Koordinator Kontras, Haris Azhar, menyatakan definisi konflik sosial masih mencampuradukkan terma konflik sosial dengan tawuran antar kampung. Sedangkan dimensi konflik kesukuan, bahkan SARA (Suku, Agama, Ras dan Antar golongan) secara umum, diabaikan.
"Konflik yang kerap terjadi belakangan ini pasti berkaitan dengan SARA. Ini harus diperhatikan," jelasnya, saat dihubungi, Selasa (10/4).
Kedua, DPR dinilainya ceroboh untuk memasukkan pasal 7 terkait dengan ukuran memelihara kondisi damai, dengan menggunakan definisi Pasal 5 tentang sumber konflik sosial.

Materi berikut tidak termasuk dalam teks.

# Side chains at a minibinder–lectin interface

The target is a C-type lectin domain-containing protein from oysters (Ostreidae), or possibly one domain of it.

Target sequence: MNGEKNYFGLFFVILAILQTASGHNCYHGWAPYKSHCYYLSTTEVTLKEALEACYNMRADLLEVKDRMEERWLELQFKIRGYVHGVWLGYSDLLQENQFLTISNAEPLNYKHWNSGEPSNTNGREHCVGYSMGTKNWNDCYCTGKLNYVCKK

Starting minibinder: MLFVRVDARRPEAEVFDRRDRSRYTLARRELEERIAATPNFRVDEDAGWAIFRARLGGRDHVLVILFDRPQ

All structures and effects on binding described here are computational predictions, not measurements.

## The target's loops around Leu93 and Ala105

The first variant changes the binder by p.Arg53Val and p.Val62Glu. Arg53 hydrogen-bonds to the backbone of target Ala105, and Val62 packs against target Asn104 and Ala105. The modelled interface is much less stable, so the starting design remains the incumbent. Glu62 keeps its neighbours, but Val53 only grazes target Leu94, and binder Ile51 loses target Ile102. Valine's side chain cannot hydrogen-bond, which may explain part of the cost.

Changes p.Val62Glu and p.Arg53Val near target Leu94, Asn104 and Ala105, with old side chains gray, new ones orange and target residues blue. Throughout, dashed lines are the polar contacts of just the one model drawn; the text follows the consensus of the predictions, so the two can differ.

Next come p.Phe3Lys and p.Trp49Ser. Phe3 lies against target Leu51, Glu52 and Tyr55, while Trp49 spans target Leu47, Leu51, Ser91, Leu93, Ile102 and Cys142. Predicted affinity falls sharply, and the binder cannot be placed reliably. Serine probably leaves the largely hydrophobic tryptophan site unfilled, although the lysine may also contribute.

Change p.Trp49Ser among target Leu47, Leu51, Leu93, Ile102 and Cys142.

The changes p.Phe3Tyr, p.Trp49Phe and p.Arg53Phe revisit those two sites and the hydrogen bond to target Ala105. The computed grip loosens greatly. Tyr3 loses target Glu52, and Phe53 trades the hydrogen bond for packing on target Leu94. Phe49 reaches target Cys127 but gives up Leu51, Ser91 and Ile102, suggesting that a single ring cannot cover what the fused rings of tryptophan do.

Menurutnya, hal ini adalah contoh kemalasan anggota DPR untuk memeriksa produk perundang-undangan atau kebijakan lain yang terkait dengan kebijakan pengelolaan tanah dan sumber daya alam, isu perburuhan, penanganan kemiskinan, jaminan perlindungan kebebasan beragama dan berkeyakinan.
Ketiga, potensi dalam pasal 8 terkait pengembangan penyelesaian perselisihan secara damai dengan mengedepankan mekanisme Alternative Dispute Resolution (ADR) hendaknya tidak meminimalisir proses penegakan hukum (law enforcement). Prinsip yang harus ditegakkan harus tetap rule of law. Praktik kejahatan-kejahatan serius harus diproses negara. Pelakunya harus diseret ke meja pengadilan, demi tegaknya nilai-nilai keadilan.
Keempat, RUU ini juga masih berantakan dalam menempatkan ruang koordinasi antar sektor keamanan. Hadir kesan sektor keamanan diberikan kewenangan serta merta melalui keputusan politik lokal.
Pasal ini dapat digunakan untuk kepentingan tertentu, dengan motif yang sudah bisa bayangkan bersama, misalnya pemilukada dengan awalnya menggunakan sentimen konflik. Namun, berujung pada penerapan situasi khusus dan penguasaan situasi lewat institusi keamanan atau militer.
"Sedangkan mobilisasi militer hanya boleh dilakukan secara sentralistik oleh Presiden dengan persetujuan DPR," jelas Haris. "DPR harus lebih serius menggodok RUU ini. Jangan sampai nantinya malah diujimaterikan di MK."